“In the poorest zip codes in the state, from Brownsville to Buffalo, children are languishing on waitlists as their mental health deteriorates, heightening the risk of hospitalization, institutionalization, and even incarceration.”

children artworkChildren’s art on display at a school in the Bronx. (City Limits/Adi Talwar)

Opinion

A young boy in Brooklyn loses his mother to a car accident. To process his intense grief, he is connected to a health home care manager through JCCA, one of the nonprofit providers in New York’s children’s behavioral health system. Over time, the boy begins to trust the clinician, who helps him build resilience in the wake of tragedy.
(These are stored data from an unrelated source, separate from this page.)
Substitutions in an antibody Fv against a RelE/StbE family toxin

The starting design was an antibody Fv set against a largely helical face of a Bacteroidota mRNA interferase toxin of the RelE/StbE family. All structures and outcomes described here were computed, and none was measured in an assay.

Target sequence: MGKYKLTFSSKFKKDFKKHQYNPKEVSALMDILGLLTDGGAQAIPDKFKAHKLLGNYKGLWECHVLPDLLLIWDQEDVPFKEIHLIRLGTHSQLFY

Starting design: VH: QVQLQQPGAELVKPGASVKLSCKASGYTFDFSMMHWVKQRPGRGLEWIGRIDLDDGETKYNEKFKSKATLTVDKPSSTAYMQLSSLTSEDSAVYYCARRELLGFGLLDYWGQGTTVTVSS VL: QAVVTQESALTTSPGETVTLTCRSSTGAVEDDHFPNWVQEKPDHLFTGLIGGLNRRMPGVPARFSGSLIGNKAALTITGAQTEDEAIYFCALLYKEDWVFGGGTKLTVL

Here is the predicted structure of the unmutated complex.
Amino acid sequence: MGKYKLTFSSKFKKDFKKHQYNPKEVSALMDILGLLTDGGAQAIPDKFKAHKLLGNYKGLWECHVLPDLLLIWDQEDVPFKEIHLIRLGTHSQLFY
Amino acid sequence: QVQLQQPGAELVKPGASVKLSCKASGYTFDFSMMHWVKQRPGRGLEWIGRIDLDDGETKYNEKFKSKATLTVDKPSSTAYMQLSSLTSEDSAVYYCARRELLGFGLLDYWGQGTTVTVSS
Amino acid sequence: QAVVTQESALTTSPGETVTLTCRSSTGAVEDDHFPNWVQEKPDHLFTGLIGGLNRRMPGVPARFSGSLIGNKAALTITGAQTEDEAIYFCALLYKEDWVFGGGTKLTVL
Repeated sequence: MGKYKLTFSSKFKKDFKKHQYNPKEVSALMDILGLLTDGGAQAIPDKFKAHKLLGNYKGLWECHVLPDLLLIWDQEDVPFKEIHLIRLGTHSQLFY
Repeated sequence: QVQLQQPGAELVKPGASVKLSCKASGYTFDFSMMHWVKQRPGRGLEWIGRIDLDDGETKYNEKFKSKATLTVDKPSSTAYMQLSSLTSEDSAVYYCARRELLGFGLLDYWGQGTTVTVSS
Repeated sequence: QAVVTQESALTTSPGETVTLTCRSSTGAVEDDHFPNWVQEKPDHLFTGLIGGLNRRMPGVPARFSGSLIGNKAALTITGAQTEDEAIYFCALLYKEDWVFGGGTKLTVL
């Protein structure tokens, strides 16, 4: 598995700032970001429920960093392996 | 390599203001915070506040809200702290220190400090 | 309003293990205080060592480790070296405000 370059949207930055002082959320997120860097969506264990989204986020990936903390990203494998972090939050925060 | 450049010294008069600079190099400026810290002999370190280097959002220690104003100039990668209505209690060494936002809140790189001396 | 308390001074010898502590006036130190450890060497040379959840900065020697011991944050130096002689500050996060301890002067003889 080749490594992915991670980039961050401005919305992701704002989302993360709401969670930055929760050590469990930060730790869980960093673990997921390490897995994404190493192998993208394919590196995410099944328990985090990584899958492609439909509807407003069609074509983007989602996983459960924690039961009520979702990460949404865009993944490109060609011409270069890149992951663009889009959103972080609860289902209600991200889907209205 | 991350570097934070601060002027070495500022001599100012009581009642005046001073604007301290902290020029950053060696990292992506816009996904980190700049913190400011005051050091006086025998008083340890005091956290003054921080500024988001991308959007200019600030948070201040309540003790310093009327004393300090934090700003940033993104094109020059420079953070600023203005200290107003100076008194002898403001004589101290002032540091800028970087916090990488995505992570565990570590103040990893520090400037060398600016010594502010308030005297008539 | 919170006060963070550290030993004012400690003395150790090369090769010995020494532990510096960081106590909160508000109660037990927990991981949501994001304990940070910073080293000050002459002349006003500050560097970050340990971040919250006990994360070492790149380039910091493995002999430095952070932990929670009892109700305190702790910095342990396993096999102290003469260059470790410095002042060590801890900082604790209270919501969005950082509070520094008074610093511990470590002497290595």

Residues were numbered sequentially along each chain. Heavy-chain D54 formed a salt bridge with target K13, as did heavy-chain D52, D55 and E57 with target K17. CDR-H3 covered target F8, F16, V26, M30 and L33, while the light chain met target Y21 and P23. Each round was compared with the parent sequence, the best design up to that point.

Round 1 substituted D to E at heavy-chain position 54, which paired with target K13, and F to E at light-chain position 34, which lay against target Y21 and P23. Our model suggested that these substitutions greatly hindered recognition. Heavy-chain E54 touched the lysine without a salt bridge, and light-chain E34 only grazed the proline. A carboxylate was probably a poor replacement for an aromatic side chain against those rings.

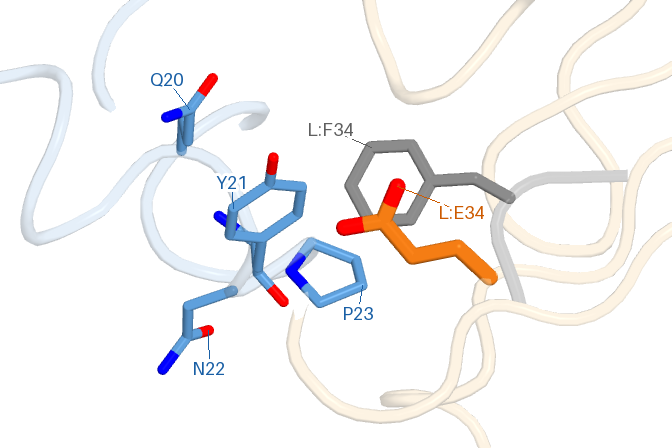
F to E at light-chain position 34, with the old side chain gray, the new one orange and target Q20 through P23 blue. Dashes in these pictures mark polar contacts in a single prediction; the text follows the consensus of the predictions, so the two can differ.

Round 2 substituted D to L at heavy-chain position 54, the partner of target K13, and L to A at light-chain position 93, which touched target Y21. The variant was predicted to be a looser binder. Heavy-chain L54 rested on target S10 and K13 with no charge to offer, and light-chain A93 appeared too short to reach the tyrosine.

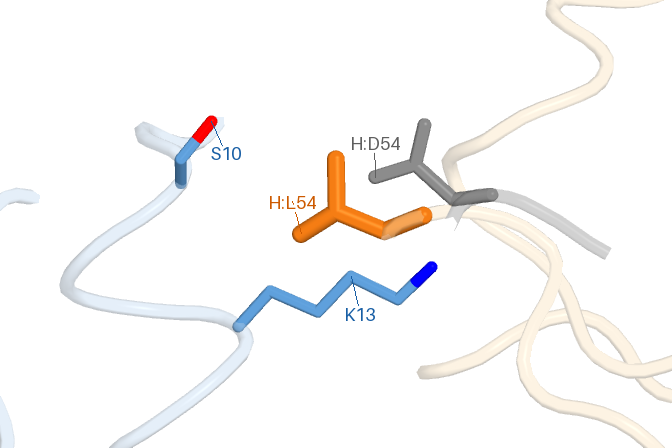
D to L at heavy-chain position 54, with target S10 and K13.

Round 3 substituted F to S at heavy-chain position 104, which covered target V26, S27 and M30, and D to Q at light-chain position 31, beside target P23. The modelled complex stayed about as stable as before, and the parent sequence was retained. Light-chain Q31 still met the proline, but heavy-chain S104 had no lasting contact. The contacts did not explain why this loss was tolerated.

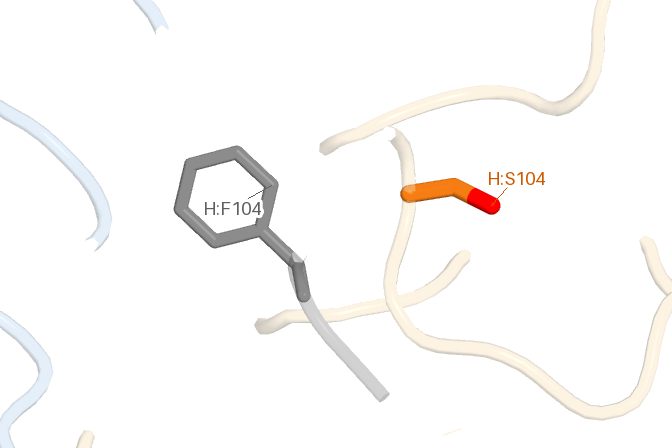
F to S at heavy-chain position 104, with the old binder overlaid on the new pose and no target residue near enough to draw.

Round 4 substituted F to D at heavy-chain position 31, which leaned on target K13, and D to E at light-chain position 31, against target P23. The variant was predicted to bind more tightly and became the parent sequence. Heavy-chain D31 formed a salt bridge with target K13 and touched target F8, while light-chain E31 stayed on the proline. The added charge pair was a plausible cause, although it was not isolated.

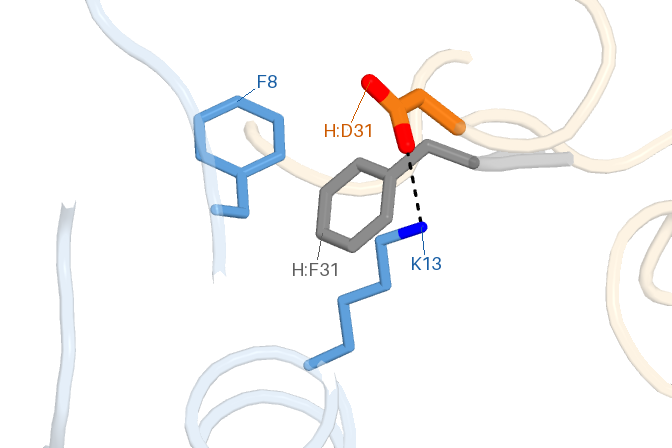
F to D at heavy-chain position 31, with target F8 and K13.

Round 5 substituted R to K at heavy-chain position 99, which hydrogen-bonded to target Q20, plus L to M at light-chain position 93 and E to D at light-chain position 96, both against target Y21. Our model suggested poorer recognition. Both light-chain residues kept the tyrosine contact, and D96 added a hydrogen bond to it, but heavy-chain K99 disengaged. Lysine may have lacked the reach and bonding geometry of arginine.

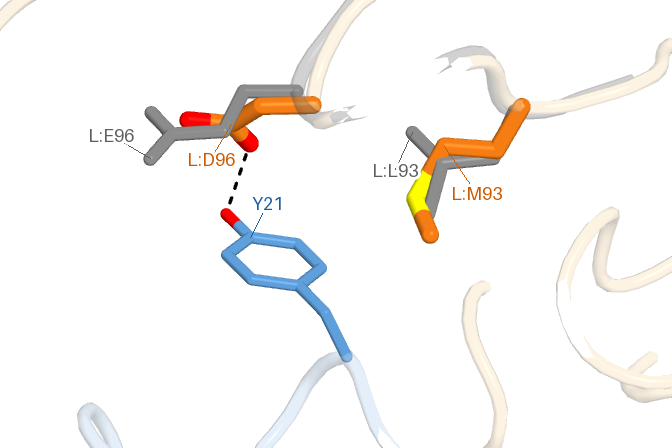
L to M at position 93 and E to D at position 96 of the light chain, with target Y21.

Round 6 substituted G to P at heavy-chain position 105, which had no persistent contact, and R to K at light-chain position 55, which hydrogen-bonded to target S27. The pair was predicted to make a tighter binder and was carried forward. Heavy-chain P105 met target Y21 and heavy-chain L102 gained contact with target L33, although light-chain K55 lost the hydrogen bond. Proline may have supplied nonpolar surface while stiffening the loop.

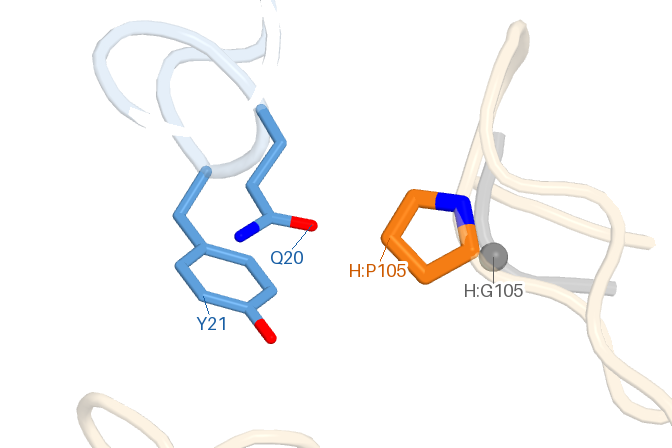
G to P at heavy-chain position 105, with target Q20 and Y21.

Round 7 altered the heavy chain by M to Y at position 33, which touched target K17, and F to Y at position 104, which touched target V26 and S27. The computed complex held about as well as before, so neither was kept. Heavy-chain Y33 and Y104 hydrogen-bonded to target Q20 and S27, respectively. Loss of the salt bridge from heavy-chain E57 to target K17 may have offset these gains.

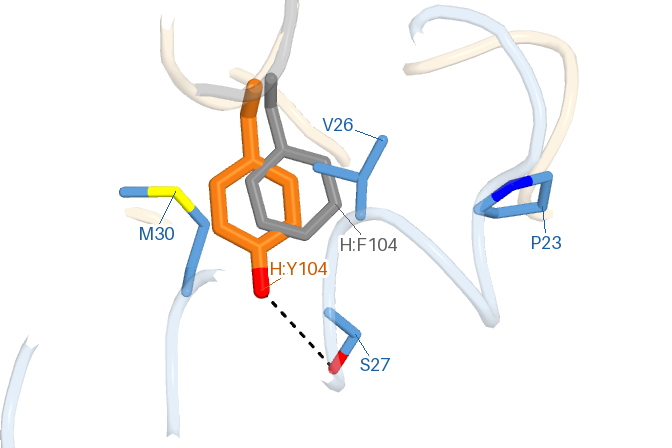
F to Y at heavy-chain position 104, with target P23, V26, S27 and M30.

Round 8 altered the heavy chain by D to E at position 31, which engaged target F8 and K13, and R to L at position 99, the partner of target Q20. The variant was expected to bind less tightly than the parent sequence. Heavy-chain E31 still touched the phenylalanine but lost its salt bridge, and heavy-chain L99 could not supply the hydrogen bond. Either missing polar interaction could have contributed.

But one day, the clinician leaves. When caseworkers try getting back in touch with the boy, he won’t answer. His trust broken, he is beyond reach. Sadly, clinicians frequently leave our workforce due to the low pay, taxing workload, and demanding evening hours.

At youth mental health providers across our city and state, stories like this are painfully common. Providers, most of them nonprofits, are being stretched to the limit due to stagnant state support. For hundreds of thousands of children, care is disrupted or inaccessible altogether. The state’s failure to invest in the organizations and practitioners that provide care led four families to sue in October 2022, seeking to overhaul a youth behavioral health system defined by widespread unmet need. 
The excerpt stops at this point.